- [EXERCISE DIRECTIONS]: Where the data below has the string "sequence", return the whole line.

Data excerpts
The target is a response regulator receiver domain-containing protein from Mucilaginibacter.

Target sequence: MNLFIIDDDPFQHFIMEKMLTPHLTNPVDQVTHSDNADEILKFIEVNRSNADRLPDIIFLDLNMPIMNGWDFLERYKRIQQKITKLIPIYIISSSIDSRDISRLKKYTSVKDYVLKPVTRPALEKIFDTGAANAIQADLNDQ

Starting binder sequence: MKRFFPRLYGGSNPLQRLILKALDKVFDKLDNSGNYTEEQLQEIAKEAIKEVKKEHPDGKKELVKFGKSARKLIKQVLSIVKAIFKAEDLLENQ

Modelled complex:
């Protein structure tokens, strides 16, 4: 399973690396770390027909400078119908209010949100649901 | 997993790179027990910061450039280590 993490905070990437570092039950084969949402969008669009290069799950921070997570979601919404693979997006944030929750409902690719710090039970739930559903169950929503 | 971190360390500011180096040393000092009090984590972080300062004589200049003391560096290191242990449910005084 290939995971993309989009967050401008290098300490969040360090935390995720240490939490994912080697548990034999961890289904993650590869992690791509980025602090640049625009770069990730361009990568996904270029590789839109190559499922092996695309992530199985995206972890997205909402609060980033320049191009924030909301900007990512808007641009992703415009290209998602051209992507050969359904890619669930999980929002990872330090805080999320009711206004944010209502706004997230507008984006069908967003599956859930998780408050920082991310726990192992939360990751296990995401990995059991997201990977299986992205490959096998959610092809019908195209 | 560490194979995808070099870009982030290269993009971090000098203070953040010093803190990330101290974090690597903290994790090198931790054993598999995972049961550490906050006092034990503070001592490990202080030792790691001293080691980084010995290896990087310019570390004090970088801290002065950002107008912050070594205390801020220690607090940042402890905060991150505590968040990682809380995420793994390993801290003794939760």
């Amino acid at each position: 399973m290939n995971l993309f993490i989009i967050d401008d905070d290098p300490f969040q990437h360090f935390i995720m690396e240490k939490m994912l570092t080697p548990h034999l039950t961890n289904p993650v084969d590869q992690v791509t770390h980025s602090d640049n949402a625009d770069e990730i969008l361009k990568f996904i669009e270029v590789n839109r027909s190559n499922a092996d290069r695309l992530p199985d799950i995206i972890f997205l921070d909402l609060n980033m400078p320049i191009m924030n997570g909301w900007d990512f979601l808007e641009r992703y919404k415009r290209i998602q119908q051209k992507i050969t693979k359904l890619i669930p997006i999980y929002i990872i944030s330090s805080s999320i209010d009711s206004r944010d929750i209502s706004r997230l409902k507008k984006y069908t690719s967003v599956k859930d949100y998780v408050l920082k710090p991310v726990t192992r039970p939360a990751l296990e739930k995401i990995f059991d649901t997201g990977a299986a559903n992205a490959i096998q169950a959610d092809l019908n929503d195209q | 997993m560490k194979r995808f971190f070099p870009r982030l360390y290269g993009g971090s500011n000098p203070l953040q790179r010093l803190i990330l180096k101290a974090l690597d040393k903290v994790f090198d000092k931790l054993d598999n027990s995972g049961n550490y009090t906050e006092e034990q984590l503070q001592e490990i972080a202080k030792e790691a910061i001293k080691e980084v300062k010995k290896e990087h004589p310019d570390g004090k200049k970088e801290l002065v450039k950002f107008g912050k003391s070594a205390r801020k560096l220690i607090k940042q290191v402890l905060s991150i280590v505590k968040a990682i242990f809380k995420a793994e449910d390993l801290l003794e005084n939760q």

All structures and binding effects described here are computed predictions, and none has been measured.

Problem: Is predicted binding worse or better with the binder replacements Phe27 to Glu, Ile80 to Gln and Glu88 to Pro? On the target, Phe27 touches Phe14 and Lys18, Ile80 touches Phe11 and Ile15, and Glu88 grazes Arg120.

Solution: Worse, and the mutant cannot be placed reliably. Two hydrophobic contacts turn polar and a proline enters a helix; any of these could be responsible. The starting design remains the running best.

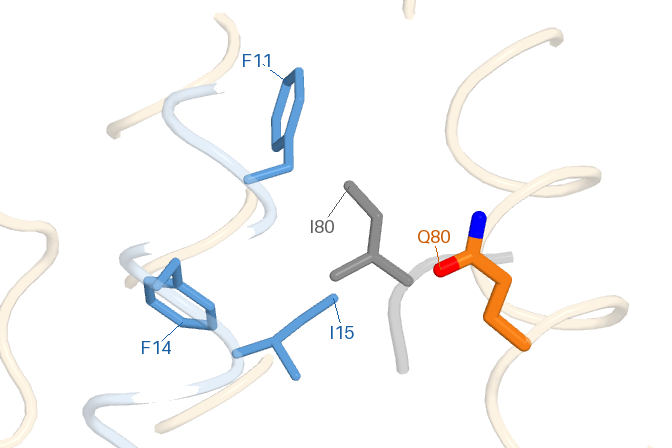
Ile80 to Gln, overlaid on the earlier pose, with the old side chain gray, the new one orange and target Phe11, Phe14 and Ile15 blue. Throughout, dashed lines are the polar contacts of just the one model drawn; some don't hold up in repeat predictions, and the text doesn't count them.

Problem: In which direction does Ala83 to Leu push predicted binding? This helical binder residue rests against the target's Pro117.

- [YOUR RESPONSE]:
Target sequence: MNLFIIDDDPFQHFIMEKMLTPHLTNPVDQVTHSDNADEILKFIEVNRSNADRLPDIIFLDLNMPIMNGWDFLERYKRIQQKITKLIPIYIISSSIDSRDISRLKKYTSVKDYVLKPVTRPALEKIFDTGAANAIQADLNDQ
Starting binder sequence: MKRFFPRLYGGSNPLQRLILKALDKVFDKLDNSGNYTEEQLQEIAKEAIKEVKKEHPDGKKELVKFGKSARKLIKQVLSIVKAIFKAEDLLENQ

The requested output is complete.